### [Task to complete]
Give again only those lines from the start of the entries through the line holding "The two are", leaving them as they are.

··· Information given

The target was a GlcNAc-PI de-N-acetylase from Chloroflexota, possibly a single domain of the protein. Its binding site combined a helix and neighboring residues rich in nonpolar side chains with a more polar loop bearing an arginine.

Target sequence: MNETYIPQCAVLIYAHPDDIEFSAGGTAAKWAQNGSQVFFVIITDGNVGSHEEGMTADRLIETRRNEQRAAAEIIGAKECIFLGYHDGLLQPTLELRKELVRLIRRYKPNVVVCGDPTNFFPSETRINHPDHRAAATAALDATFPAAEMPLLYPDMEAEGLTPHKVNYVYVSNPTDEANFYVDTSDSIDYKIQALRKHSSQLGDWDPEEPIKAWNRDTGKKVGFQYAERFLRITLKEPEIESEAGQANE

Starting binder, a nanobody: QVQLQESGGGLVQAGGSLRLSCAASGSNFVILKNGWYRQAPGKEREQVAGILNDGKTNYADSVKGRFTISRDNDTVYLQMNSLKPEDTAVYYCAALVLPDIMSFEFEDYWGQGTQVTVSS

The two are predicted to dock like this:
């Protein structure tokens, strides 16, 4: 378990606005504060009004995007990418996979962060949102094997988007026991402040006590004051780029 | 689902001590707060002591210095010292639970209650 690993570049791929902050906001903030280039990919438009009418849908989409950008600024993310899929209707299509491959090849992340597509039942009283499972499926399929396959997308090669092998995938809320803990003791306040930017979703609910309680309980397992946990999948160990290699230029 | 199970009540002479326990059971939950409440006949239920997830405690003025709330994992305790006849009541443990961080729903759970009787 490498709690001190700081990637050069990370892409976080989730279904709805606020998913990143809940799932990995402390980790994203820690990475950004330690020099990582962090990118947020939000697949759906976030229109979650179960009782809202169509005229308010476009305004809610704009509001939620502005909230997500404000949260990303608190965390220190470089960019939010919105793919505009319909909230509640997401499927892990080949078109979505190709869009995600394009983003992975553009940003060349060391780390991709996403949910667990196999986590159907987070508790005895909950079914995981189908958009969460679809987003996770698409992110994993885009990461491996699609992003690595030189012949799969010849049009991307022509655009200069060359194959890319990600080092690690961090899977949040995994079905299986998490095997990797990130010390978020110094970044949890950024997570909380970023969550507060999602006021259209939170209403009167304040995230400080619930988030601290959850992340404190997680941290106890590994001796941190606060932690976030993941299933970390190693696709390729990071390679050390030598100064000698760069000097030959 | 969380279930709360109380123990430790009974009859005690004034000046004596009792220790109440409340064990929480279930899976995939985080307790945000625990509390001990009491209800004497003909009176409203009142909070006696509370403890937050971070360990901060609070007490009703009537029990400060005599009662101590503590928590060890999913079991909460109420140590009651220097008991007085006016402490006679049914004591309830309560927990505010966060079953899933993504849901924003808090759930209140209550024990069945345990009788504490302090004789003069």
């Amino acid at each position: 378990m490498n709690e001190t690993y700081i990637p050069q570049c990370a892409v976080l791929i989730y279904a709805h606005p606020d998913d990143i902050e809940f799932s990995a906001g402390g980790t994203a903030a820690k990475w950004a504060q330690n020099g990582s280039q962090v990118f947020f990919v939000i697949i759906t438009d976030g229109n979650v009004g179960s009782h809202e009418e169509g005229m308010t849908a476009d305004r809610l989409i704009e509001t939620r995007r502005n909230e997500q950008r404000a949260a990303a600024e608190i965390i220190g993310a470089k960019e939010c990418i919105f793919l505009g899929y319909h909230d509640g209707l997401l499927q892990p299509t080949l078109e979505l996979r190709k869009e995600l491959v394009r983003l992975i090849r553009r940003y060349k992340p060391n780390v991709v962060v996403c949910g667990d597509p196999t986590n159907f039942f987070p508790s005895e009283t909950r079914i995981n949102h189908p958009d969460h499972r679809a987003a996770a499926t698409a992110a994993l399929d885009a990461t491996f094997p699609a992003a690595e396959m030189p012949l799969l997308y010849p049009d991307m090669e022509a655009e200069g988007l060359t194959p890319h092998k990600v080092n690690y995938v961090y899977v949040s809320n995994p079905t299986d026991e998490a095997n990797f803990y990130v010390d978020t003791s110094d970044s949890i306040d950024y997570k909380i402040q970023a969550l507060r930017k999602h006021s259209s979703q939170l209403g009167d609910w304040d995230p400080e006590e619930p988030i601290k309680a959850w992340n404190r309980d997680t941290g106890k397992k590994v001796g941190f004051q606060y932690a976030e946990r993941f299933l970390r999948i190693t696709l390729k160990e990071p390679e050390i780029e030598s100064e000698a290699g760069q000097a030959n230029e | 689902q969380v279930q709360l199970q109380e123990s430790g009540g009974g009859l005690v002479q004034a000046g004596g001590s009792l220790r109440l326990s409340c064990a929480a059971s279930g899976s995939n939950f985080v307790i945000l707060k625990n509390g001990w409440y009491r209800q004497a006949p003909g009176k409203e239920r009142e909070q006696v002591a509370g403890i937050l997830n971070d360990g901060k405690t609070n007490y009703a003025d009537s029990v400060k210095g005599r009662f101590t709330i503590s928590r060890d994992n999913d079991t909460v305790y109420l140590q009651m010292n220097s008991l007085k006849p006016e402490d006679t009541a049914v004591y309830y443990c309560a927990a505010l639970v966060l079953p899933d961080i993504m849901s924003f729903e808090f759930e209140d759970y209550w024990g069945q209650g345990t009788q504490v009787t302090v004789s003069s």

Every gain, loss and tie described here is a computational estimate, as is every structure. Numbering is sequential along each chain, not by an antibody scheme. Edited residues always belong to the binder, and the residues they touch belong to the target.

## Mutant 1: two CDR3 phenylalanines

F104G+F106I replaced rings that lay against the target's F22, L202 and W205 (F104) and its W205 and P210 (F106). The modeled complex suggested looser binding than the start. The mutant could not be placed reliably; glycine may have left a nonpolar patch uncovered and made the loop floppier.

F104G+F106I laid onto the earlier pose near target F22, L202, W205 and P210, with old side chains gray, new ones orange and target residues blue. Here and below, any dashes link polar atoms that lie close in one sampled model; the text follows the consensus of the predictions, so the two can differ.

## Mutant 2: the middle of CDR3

······

### [Solved problem]
The target was a GlcNAc-PI de-N-acetylase from Chloroflexota, possibly a single domain of the protein. Its binding site combined a helix and neighboring residues rich in nonpolar side chains with a more polar loop bearing an arginine.

Target sequence: MNETYIPQCAVLIYAHPDDIEFSAGGTAAKWAQNGSQVFFVIITDGNVGSHEEGMTADRLIETRRNEQRAAAEIIGAKECIFLGYHDGLLQPTLELRKELVRLIRRYKPNVVVCGDPTNFFPSETRINHPDHRAAATAALDATFPAAEMPLLYPDMEAEGLTPHKVNYVYVSNPTDEANFYVDTSDSIDYKIQALRKHSSQLGDWDPEEPIKAWNRDTGKKVGFQYAERFLRITLKEPEIESEAGQANE

Starting binder, a nanobody: QVQLQESGGGLVQAGGSLRLSCAASGSNFVILKNGWYRQAPGKEREQVAGILNDGKTNYADSVKGRFTISRDNDTVYLQMNSLKPEDTAVYYCAALVLPDIMSFEFEDYWGQGTQVTVSS

The two are predicted to dock like this:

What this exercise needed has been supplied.